質問主意書

第162回国会(常会)

答弁書


答弁書第四五号

内閣参質一六二第四五号
  平成十七年八月十二日
内閣総理大臣 小泉 純一郎   


       参議院議長 扇 千景 殿

参議院議員喜納昌吉君提出在沖米軍施設における石綿の使用に関する質問に対し、別紙答弁書を送付する。

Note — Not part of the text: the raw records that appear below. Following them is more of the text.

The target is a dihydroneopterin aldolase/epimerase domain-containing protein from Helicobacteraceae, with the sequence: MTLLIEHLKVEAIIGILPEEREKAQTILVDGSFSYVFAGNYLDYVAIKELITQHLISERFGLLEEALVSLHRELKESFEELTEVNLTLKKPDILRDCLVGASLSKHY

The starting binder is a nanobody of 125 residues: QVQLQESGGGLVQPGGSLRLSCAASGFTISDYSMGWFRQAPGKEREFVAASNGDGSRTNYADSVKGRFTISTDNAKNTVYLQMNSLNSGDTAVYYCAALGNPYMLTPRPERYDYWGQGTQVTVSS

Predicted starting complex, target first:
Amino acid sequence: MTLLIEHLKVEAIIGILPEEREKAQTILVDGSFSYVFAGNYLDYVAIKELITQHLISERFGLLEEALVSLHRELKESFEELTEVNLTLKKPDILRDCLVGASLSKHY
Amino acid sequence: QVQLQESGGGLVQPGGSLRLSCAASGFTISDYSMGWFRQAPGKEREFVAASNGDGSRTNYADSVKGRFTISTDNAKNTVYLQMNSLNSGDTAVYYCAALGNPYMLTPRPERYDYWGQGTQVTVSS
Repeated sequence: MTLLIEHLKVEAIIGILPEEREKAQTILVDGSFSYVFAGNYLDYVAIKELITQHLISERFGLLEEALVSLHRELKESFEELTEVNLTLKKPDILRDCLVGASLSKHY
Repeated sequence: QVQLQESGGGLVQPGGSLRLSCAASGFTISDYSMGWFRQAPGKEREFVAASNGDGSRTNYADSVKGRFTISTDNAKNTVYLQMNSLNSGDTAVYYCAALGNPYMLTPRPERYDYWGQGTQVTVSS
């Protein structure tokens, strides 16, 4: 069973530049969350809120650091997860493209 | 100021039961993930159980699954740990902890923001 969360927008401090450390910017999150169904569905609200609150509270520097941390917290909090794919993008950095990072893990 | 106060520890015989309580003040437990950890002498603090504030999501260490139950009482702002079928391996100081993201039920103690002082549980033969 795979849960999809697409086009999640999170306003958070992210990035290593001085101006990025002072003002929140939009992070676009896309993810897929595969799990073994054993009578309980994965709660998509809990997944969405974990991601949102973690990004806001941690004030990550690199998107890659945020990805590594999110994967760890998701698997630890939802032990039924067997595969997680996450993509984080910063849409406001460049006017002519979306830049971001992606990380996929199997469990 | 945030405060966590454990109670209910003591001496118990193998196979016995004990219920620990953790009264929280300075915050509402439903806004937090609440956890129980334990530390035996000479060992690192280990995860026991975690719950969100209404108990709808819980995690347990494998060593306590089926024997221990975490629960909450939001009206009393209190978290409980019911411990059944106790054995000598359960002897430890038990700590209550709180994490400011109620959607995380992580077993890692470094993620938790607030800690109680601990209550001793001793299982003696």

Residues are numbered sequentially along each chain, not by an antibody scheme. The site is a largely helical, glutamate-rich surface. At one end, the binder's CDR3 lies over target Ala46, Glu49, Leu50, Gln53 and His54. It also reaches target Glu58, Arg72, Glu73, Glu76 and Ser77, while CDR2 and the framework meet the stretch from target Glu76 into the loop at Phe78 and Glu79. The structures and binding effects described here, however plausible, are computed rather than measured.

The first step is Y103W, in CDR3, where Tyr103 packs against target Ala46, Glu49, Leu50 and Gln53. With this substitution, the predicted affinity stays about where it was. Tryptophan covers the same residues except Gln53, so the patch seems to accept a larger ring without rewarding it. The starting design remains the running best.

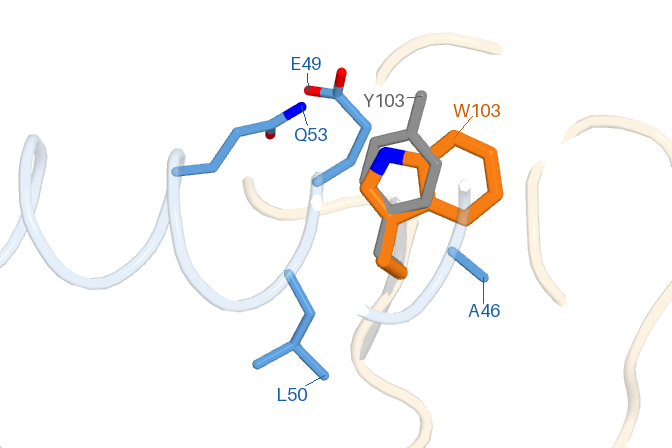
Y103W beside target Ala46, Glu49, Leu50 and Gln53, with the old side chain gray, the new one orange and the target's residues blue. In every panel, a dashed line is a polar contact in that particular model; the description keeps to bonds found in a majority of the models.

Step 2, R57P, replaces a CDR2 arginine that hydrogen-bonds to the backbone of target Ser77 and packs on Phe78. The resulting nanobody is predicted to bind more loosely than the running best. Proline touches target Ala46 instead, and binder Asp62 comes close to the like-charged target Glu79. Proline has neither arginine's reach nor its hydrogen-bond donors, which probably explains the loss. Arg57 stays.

   参議院議員喜納昌吉君提出在沖米軍施設における石綿の使用に関する質問に対する答弁書

一について

 日本国とアメリカ合衆国との間の相互協力及び安全保障条約第六条に基づく施設及び区域並びに日本国における合衆国軍隊の地位に関する協定(昭和三十五年条約第七号。以下「日米地位協定」という。)第二条1の規定に基づき我が国がアメリカ合衆国に提供している施設及び区域(以下「施設及び区域」という。)においては、御指摘のような事実は確認されていないが、今後とも、我が国に駐留するアメリカ合衆国軍隊(以下「合衆国軍隊」という。)に係る環境汚染が生じないよう、施設及び区域内の建築物又は工作物の解体作業を合衆国軍隊が行う場合については、日米地位協定第二十五条1の規定に基づいて設置された合同委員会の下にある環境分科委員会の枠組みを通じて適切に対処し、また、当該作業を合衆国軍隊以外の者が行う場合については、我が国の法令に基づき、周辺地域に石綿の粉じんが飛散しないよう適切に措置を講じてまいりたい。

二について

 合衆国軍隊による環境保護及び安全のための取組については、合衆国軍隊が遵守すべき環境に係る基準として日米の関連法令のうちより厳しい基準を選択するとの基本的考えの下で合衆国軍隊によって作成される「日本環境管理基準」(以下「JEGS」という。)に従って行われているところであるが、JEGSにおいては、石綿の除去及び処分に係る基準についても定められており、合衆国軍隊が施設及び区域において石綿の除去及び処分を行う場合については、当該基準に従い行われていると考えており、また、合衆国軍隊以外の者が施設及び区域において石綿の除去及び処分を行う場合については、我が国の法令に基づき行われている。

三について

 お尋ねの「在沖米軍関係者」が具体的にどのような者を指すのか必ずしも明らかではないが、沖縄県に駐留する合衆国軍隊が使用する施設及び区域(以下「在沖米軍施設及び区域」という。)内に勤務し、若しくは居住し、又は過去に勤務し、若しくは居住していた合衆国軍隊の構成員及び軍属並びにそれらの家族が、石綿によりその健康に何らかの影響を受けた事例があるか否かについては、承知していない。また、駐留軍等労働者であって、在沖米軍施設及び区域において勤務している者又は過去に勤務していた者に対し、石綿にばく露したことにより発症する疾病について、労働者災害補償保険法(昭和二十二年法律第五十号)に基づく保険給付が行われた事例はない。

四について

 我が国における石綿に係る規制については、大気汚染防止法(昭和四十三年法律第九十七号)の規定において、吹付け石綿が使用されている建築物の解体等の作業を伴う建設工事を施工するに当たって作業基準の遵守が義務付けられ、また、労働安全衛生法(昭和四十七年法律第五十七号)の規定において、原則として石綿の製造等が禁止されているなど、石綿の大気中への飛散や石綿による労働者の健康障害を防止するための措置等が講じられているところである。